The US Air Force is researching extracting aviation fuel from coal and capturing the carbon in the process. They may succeed.
Australian Navy ships use heavy fuel oil and it may be a simple matter of changing that fuel or its mix by incorporating biodiesel into the system at a percentage with a view to converting to such a fuel over time.
The Senate Inquiry into Alternative Fuels found that once the price of oil exceed $72 a barrel that biodiesel became economic. Production of this fuel from oilseed crops on wheat lands has a beneficial effect of wheat yield, thus limiting the impact on total food production from such an alienation.
Further, Australia’s demand for fuel can be met from the conversions of some of our land to biofuels production without impacting on export income as local production replaces the increasing cost of imported fuel.
Therefore, if it is feasible to use biodiesel in ships fuel, that change should commence as a lead into addressing the hydrocarbon fuel impact on the balance of payments over time, especially as coal exports are likely to decline as the world moves to a low carbon economy.
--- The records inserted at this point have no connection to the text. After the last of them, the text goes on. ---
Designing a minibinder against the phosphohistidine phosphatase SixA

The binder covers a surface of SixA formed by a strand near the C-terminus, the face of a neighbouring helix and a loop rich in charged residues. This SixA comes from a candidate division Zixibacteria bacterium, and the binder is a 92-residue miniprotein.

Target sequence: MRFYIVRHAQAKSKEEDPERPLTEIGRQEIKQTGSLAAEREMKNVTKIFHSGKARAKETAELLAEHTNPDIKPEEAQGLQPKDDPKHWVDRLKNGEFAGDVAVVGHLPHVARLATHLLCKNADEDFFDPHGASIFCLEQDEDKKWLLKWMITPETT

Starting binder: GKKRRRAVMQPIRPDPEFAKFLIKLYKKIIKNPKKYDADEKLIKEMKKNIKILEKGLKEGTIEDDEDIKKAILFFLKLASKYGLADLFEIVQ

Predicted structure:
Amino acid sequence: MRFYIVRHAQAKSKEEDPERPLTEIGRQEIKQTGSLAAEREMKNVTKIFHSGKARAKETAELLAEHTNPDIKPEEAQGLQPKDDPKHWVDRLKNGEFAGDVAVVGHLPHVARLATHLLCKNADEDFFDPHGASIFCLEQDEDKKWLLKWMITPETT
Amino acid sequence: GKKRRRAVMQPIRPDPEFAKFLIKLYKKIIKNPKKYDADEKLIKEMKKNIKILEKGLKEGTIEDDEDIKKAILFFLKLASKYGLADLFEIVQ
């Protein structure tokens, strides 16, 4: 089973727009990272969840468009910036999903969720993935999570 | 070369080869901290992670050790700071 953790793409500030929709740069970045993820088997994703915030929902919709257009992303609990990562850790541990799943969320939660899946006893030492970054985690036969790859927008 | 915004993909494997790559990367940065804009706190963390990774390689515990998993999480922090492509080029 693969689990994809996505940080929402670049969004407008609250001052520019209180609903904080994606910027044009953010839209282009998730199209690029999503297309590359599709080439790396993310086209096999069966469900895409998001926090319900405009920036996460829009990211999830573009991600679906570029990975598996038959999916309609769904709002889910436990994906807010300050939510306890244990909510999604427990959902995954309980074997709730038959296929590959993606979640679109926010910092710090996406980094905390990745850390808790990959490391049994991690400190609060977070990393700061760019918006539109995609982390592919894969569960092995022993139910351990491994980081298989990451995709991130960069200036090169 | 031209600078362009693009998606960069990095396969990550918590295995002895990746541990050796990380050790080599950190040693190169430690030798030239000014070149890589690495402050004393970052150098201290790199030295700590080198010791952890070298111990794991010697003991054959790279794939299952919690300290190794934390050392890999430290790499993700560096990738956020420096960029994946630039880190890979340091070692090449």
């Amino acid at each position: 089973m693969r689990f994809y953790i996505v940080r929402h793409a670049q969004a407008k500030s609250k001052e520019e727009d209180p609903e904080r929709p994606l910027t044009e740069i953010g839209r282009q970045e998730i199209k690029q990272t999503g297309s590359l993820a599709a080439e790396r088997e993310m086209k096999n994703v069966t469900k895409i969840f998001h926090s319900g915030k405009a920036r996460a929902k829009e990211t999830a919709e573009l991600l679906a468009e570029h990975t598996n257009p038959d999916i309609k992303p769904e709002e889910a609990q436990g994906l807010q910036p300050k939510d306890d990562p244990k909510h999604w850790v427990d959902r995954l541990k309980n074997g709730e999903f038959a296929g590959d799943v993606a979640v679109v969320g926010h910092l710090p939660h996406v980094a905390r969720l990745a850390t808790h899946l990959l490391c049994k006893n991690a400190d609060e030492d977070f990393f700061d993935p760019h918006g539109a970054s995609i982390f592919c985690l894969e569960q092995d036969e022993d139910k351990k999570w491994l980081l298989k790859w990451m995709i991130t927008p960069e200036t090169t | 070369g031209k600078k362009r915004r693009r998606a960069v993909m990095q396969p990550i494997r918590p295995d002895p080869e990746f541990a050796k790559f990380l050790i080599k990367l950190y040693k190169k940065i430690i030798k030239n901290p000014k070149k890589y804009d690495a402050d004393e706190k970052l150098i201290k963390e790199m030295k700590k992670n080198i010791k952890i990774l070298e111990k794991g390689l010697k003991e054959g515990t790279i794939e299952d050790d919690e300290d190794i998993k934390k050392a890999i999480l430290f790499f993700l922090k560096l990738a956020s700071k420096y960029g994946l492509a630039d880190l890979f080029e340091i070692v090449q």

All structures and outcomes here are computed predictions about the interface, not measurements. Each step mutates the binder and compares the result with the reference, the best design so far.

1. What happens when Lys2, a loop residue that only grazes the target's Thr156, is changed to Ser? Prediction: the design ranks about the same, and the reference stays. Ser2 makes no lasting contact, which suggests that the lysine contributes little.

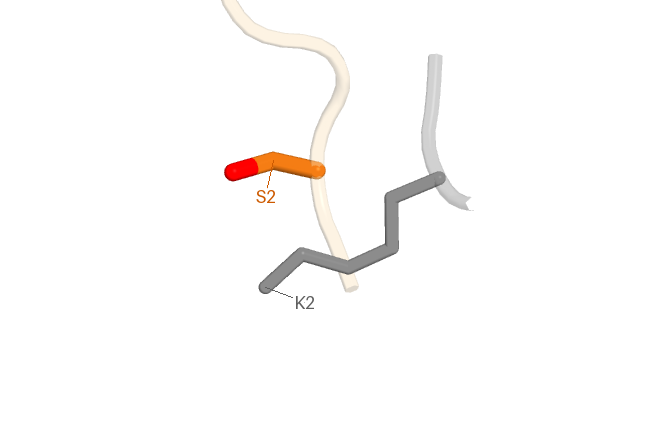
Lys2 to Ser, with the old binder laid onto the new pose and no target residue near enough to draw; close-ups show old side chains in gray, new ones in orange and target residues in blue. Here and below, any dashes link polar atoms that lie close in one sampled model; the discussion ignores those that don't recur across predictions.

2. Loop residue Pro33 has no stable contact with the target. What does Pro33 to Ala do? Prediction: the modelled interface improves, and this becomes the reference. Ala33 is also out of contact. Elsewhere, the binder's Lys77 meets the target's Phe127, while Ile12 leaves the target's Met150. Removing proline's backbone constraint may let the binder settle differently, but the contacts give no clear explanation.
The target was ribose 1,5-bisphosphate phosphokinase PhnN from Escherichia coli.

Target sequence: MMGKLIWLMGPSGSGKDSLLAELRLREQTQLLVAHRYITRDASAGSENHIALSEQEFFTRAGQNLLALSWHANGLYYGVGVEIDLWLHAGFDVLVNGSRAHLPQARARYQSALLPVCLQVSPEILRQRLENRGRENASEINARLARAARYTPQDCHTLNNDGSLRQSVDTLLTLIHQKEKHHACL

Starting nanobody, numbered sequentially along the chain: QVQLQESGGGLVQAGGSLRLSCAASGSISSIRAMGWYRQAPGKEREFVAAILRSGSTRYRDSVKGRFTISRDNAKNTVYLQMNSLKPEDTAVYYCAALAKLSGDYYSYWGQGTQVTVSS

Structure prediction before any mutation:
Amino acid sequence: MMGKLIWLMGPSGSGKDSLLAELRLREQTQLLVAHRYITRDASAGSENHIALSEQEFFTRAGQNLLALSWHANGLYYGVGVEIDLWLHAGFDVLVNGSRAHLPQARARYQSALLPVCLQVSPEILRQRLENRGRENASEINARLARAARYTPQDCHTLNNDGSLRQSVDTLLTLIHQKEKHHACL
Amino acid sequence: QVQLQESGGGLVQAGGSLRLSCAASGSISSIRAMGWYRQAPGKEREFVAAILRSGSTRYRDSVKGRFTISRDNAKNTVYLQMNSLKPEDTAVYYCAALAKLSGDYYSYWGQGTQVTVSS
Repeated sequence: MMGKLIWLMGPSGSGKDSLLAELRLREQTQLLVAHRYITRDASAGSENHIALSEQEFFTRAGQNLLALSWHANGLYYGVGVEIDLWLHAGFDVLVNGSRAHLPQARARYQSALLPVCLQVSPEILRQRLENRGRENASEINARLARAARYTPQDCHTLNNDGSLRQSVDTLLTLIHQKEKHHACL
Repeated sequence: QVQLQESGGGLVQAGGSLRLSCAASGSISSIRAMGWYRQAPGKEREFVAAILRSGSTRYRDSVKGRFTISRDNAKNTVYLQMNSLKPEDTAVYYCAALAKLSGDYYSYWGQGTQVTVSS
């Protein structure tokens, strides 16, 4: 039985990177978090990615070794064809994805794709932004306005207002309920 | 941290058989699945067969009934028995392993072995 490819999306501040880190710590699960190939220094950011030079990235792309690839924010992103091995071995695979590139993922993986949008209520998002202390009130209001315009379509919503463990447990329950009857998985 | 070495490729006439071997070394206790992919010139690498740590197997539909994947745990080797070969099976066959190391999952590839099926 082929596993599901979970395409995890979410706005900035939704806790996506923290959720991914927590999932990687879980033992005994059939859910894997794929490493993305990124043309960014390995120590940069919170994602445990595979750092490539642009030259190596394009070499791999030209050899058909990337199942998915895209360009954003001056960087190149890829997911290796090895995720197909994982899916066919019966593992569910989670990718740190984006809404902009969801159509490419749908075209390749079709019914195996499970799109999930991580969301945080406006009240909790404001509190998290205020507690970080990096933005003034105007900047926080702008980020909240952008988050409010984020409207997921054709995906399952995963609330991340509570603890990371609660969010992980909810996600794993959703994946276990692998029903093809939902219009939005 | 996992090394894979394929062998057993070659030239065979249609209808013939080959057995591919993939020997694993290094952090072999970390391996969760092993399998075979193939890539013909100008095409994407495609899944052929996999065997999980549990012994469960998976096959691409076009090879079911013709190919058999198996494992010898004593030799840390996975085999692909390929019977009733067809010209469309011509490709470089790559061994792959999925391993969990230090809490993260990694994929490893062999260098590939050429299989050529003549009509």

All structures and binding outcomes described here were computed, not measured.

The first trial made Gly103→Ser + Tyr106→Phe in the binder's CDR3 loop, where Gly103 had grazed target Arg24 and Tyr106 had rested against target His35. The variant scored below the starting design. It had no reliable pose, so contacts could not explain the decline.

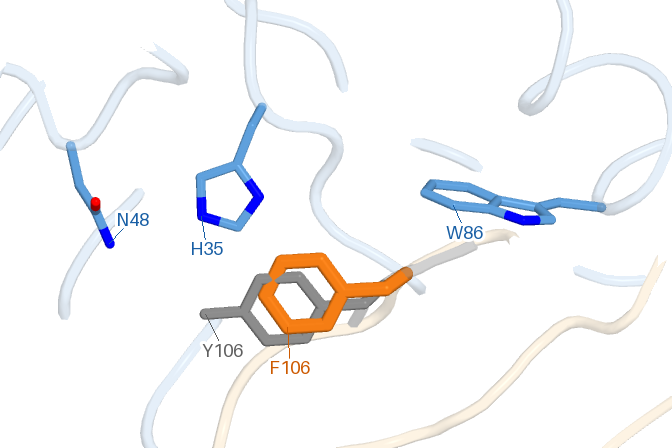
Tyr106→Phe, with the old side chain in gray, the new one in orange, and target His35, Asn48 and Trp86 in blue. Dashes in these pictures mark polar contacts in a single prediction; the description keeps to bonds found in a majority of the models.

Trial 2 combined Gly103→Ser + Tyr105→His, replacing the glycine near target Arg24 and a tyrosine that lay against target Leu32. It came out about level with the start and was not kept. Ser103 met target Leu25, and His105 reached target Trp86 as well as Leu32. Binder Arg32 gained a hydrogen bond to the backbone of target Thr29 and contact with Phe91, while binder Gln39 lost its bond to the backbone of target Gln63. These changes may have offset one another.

Using sustainable national supply sources will add a stimulus to changing the source of propulsion for farm machinery as defence force purchases, free of excise, remove a disincentive [the excise payment] for farmers to either expand or take up production of their own fuel and sell the surplus.
Land based forces should study changing their liquid fuel to one that is sustainable and once decided begin to phase out petrol as they once did the horse. In a period of peace a dual fuel supply line should be easy to manage within national borders. No doubt their decision will be influenced by the impact on supply chains when operating overseas and this is understandable.
Energy Supply
It should be mandatory for the electricity supplier to by back surplus power from a home based producer connected to the grid.
This incentive gives householders a chance to take practical action, extending the impact of solar water heater and light bulb technological changes.
Mobilizing people’s desire to take action on the climate issue will give surprising results if combined with an incentive to offset the other costs of moving to constrain carbon emissions.
The gradual nature of the change will allow current coal fired generating capacity to be phased out as the investment in each station reaches its life.
Further, an energy company looking to the future would move to assist households, the return being the sale of energy to the householder and other users.
Potentially, here is a reduction by more than half of domestic consumption from stationery energy production [without adding into the system any local storage mechanisms for night time return]. The conjuncture of sun shine and electricity use patterns makes solar photovoltaics as the energy source for domestic work and in industry good reason to make such a conversion.
Applying such systems to industrial areas if the household surplus is insufficient is a further option.
Germany has introduced a buyback measure to support household conversion to alternative energy systems.
Using a loan scheme to encourage householders to convert is one way of addressing increasing household energy costs. If it is means tested it can be targeted on the least able to afford [and perhaps the less likely for other reasons] to change to low carbon.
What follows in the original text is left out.